## What is needed
Nothing outside the range is to be copied. From the entries below, reproduce exactly the lines starting at the one with "HC W50N is shown with Glu76." and ending at the one with "HC L52F is shown", without pictures.
··········
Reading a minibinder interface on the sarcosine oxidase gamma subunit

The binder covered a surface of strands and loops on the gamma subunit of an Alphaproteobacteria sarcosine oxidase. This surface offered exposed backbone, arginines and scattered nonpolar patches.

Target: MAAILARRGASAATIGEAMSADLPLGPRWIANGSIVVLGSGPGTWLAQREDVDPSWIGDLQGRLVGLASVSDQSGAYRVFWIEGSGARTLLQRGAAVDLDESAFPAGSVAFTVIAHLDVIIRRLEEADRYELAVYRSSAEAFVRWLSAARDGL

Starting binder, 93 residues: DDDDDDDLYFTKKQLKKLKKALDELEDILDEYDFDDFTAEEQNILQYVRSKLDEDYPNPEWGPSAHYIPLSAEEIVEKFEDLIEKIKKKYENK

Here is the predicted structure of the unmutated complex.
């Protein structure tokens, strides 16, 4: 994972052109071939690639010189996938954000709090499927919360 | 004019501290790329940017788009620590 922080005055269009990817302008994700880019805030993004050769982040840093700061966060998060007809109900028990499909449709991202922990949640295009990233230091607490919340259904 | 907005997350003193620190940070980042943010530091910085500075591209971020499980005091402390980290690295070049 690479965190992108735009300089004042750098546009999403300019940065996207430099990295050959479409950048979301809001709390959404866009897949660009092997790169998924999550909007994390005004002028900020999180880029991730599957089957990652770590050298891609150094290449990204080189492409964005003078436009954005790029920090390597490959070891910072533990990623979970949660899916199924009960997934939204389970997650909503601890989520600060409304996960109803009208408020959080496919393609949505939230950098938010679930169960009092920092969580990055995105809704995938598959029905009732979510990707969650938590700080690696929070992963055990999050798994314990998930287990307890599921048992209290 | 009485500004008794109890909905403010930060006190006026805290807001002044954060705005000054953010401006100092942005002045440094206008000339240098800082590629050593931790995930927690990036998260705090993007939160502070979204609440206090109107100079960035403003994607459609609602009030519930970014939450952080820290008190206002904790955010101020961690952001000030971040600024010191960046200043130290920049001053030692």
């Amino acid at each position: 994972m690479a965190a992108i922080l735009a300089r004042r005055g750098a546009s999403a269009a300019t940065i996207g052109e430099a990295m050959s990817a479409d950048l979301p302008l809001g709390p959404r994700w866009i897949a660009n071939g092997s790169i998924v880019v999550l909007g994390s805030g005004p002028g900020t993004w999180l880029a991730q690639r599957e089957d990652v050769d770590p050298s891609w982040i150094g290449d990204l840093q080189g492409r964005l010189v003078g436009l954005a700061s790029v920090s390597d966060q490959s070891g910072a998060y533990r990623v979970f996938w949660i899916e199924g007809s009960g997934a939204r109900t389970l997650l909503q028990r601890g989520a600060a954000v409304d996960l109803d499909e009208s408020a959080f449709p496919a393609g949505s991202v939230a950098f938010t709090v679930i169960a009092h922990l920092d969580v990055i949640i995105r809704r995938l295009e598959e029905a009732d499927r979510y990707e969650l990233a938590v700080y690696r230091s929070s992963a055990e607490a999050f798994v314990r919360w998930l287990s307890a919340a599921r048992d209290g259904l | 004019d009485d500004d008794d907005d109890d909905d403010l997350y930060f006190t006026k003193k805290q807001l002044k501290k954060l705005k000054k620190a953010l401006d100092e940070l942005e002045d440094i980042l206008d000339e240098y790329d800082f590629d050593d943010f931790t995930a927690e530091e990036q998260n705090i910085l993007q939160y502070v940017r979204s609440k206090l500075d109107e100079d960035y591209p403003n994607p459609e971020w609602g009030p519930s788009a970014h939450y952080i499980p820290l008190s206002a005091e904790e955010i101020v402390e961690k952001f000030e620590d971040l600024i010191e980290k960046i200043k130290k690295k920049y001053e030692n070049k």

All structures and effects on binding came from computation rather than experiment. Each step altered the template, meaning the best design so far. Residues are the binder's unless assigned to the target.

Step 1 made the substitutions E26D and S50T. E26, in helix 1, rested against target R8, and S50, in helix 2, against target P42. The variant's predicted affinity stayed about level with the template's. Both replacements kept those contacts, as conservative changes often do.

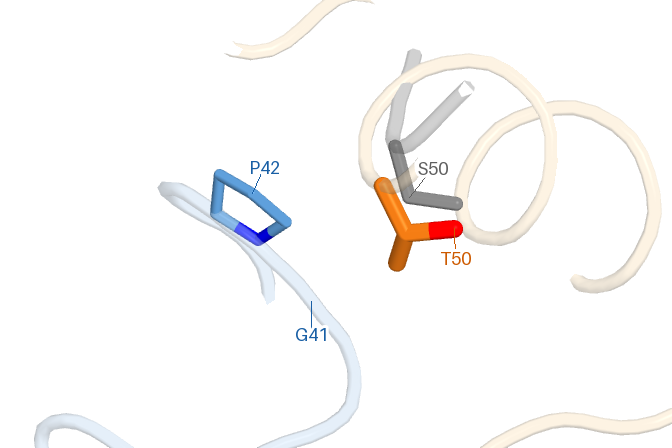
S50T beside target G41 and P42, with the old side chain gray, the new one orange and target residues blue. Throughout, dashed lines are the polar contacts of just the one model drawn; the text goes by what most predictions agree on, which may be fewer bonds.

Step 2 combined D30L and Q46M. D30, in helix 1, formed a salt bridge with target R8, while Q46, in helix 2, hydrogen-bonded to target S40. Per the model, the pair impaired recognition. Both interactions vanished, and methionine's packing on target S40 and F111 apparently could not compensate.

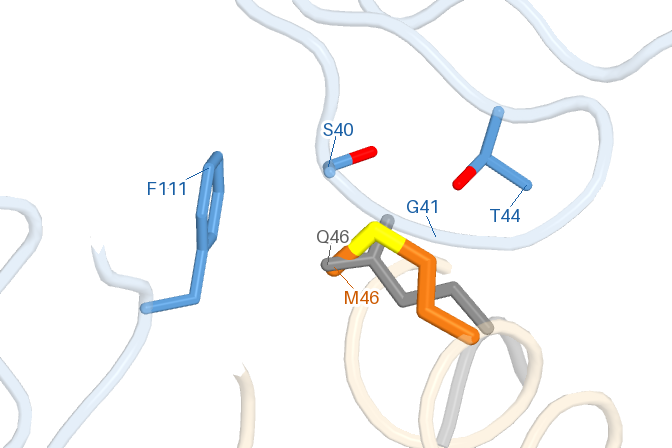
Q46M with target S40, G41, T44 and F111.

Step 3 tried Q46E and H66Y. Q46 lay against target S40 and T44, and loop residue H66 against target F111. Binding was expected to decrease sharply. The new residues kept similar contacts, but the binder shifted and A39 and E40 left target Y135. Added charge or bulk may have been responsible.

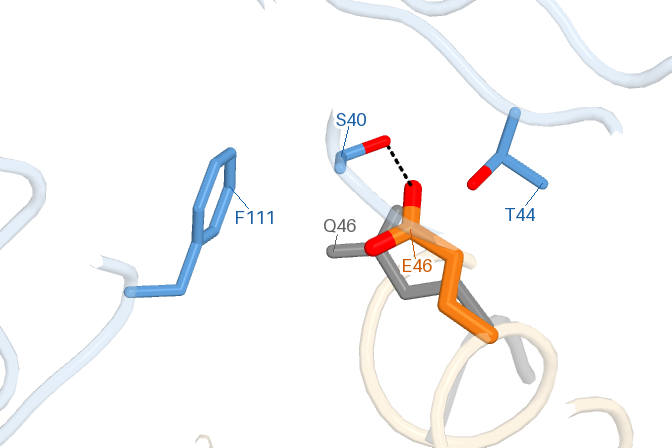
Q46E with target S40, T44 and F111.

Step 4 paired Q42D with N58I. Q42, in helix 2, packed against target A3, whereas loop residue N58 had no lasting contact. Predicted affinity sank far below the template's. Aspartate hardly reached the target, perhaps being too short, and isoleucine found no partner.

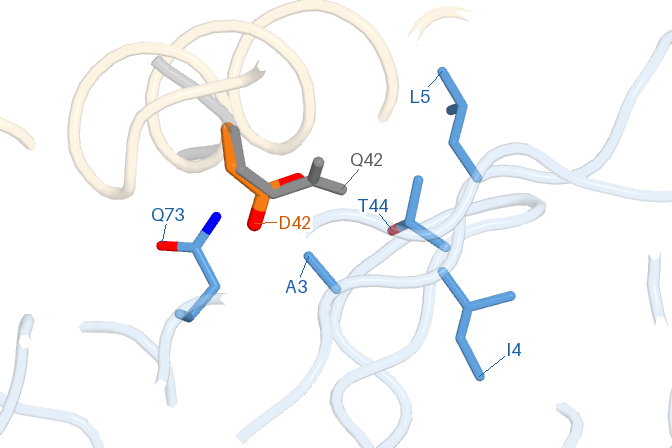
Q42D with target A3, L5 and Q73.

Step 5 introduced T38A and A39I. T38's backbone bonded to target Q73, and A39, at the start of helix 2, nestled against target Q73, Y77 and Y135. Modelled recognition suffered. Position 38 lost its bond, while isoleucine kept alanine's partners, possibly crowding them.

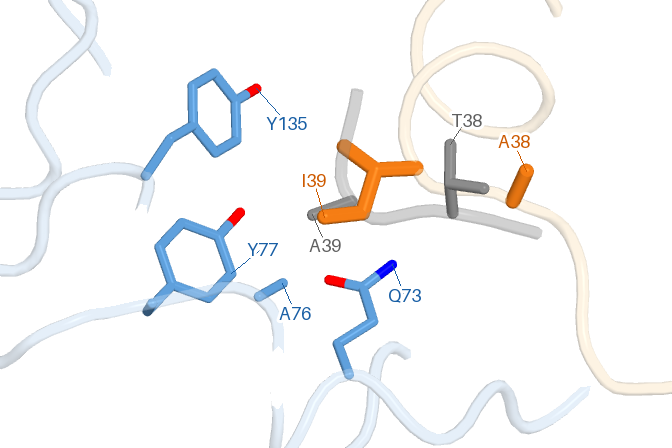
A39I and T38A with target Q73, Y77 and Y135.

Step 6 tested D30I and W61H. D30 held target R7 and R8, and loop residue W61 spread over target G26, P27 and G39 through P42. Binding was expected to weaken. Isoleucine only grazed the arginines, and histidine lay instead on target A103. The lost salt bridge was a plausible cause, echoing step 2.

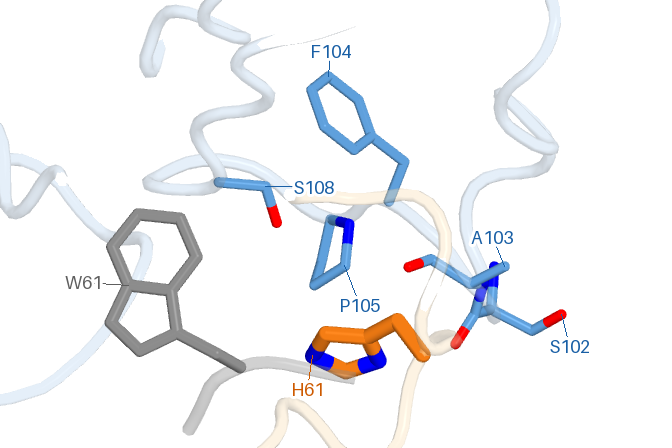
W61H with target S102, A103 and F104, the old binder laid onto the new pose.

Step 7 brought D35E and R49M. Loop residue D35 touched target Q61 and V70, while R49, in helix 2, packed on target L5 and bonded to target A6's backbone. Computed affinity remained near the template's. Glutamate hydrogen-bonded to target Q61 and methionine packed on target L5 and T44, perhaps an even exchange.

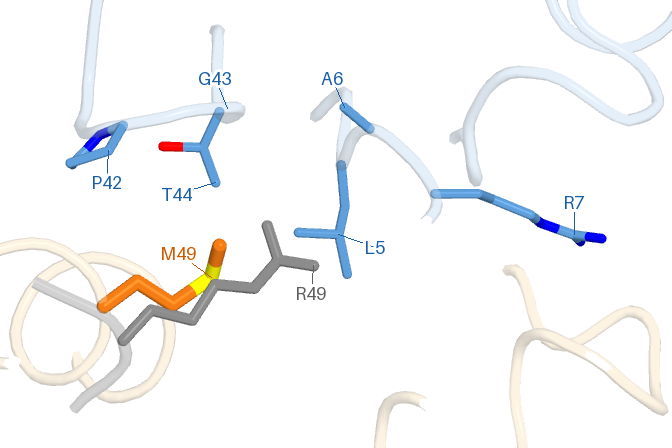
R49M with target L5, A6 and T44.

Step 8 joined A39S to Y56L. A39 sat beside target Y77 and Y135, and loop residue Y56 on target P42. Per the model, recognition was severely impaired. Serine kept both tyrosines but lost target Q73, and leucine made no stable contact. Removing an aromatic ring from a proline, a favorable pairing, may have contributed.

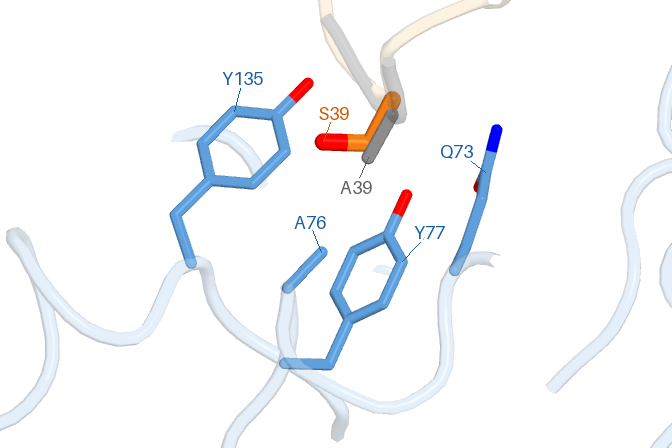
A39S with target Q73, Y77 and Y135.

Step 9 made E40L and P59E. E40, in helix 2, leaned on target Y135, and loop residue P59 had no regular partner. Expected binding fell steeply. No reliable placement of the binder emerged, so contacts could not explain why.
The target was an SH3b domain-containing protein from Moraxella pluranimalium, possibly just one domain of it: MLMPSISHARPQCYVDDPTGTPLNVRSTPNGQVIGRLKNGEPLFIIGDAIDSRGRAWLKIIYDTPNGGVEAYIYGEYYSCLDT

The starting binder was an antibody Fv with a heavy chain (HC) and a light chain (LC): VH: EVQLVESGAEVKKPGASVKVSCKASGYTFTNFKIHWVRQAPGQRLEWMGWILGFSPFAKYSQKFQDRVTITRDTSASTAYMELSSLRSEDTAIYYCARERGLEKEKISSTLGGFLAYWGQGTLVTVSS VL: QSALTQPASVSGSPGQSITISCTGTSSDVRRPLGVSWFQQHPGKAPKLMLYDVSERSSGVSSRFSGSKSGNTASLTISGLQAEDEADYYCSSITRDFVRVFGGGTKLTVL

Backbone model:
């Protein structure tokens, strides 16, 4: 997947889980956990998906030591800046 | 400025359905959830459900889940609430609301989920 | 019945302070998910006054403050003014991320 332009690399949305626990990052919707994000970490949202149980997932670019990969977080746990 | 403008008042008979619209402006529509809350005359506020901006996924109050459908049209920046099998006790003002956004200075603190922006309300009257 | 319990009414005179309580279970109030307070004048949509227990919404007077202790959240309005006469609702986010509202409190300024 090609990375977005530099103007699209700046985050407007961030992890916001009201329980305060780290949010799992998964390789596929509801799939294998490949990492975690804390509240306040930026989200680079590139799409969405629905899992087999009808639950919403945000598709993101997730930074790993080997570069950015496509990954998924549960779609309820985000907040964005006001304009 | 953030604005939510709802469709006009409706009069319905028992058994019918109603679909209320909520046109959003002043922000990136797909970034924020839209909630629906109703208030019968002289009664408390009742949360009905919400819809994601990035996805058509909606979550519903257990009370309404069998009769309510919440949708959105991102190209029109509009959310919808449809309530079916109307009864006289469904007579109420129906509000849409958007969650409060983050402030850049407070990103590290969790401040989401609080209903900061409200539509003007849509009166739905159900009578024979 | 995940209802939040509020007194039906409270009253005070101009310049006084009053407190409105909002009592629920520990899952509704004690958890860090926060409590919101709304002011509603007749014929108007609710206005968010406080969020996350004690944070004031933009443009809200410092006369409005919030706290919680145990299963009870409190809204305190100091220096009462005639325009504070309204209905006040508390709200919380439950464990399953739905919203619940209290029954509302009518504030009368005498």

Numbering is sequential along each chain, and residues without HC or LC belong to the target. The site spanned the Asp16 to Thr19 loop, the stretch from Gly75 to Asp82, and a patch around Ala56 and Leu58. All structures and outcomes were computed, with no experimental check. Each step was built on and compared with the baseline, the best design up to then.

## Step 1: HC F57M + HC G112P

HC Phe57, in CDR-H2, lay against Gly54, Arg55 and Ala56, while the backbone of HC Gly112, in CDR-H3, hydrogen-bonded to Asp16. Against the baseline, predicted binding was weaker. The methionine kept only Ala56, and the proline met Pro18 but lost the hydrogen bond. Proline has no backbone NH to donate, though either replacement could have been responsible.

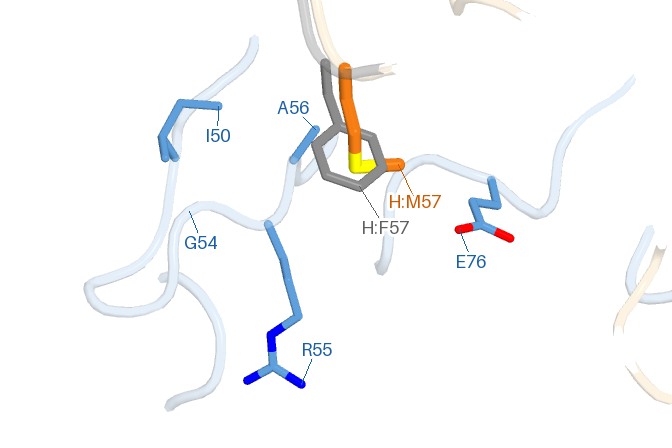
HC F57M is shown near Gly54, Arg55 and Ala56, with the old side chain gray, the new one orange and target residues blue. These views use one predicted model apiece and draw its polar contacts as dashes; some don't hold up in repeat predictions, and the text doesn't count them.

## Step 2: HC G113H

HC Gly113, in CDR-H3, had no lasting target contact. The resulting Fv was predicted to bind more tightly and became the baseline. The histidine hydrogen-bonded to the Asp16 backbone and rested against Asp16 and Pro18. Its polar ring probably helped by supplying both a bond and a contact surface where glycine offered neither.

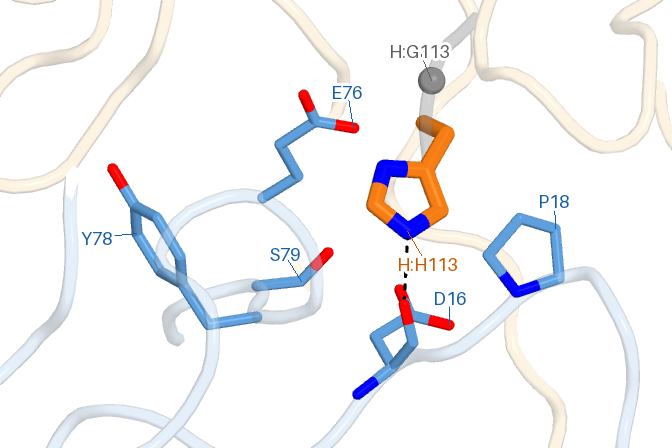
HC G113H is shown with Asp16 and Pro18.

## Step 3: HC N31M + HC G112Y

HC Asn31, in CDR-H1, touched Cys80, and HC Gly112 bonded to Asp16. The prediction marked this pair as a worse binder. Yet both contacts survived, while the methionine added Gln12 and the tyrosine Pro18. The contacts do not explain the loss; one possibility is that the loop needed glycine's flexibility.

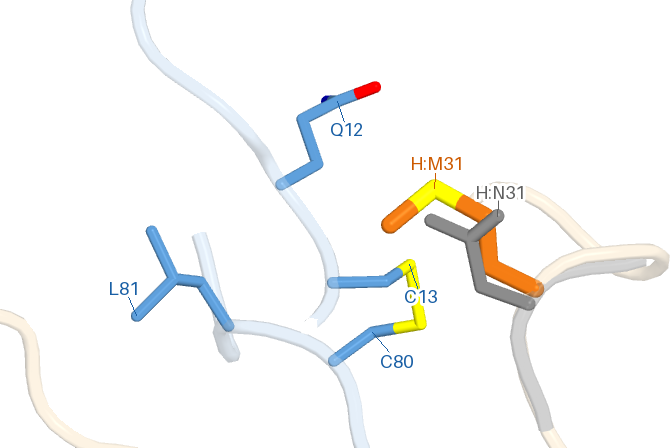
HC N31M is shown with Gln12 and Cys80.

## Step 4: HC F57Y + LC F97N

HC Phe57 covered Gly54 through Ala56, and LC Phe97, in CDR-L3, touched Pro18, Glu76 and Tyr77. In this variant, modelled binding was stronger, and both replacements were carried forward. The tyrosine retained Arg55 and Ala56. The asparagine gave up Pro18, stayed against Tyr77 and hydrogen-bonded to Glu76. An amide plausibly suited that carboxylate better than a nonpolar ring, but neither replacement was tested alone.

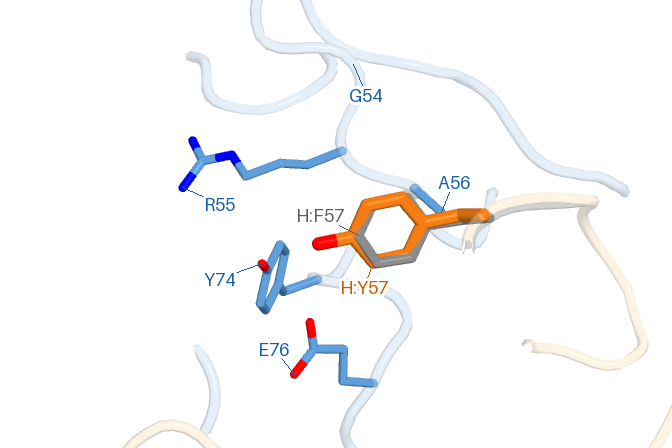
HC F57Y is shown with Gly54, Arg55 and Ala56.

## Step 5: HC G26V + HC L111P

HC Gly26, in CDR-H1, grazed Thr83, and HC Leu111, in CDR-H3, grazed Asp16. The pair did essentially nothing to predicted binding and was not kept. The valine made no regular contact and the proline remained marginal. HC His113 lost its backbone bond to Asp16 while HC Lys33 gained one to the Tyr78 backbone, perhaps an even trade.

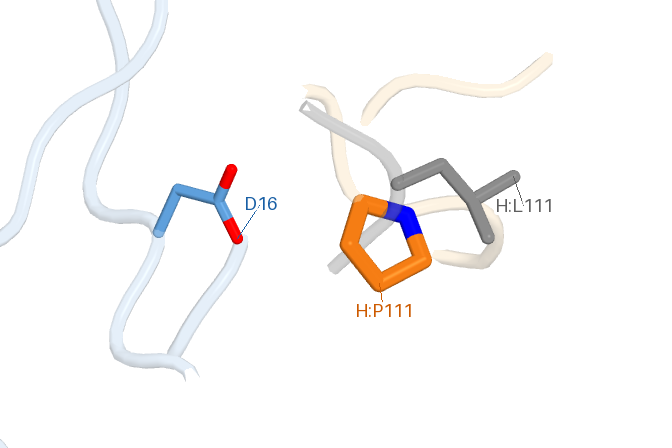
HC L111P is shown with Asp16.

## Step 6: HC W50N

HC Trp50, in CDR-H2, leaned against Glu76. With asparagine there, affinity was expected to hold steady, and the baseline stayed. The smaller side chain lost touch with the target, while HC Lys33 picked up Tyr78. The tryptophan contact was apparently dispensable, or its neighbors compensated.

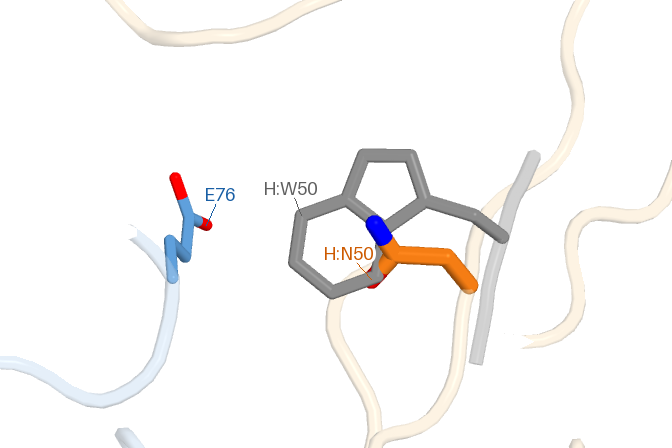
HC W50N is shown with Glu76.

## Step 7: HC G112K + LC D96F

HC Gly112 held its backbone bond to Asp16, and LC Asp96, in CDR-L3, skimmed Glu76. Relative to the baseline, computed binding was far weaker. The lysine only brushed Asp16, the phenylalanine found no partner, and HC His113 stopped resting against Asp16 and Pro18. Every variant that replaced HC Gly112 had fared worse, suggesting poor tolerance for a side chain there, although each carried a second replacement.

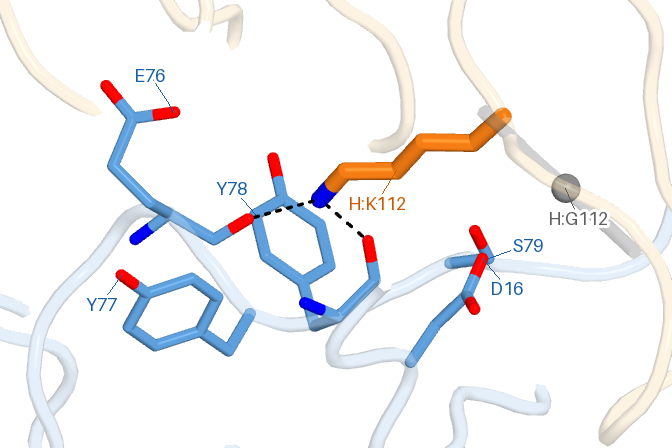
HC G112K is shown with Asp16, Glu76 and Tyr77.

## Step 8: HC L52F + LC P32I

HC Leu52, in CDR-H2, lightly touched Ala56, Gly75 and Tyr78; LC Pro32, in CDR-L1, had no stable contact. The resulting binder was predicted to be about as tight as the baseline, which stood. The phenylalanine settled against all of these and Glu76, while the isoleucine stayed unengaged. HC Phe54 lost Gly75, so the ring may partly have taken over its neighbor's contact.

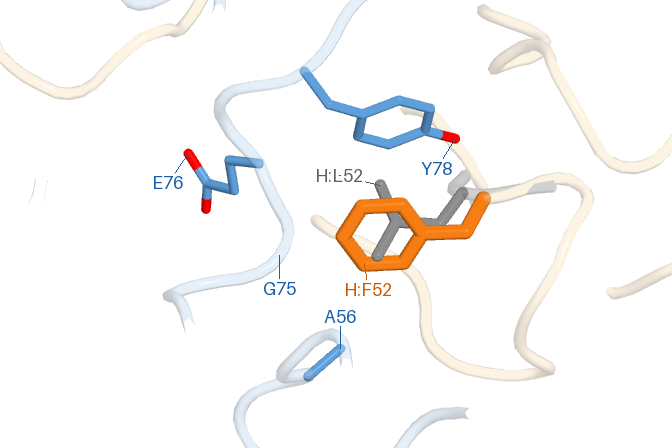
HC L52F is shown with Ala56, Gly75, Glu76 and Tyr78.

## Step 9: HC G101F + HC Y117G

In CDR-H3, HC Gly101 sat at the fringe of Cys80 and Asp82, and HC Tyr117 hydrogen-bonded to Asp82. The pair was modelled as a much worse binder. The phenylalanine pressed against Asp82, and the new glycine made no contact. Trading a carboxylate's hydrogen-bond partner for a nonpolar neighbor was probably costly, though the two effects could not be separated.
··········
## Answer section
HC W50N is shown with Glu76.

## Step 7: HC G112K + LC D96F

HC Gly112 held its backbone bond to Asp16, and LC Asp96, in CDR-L3, skimmed Glu76. Relative to the baseline, computed binding was far weaker. The lysine only brushed Asp16, the phenylalanine found no partner, and HC His113 stopped resting against Asp16 and Pro18. Every variant that replaced HC Gly112 had fared worse, suggesting poor tolerance for a side chain there, although each carried a second replacement.

HC G112K is shown with Asp16, Glu76 and Tyr77.

## Step 8: HC L52F + LC P32I

HC Leu52, in CDR-H2, lightly touched Ala56, Gly75 and Tyr78; LC Pro32, in CDR-L1, had no stable contact. The resulting binder was predicted to be about as tight as the baseline, which stood. The phenylalanine settled against all of these and Glu76, while the isoleucine stayed unengaged. HC Phe54 lost Gly75, so the ring may partly have taken over its neighbor's contact.

HC L52F is shown with Ala56, Gly75, Glu76 and Tyr78.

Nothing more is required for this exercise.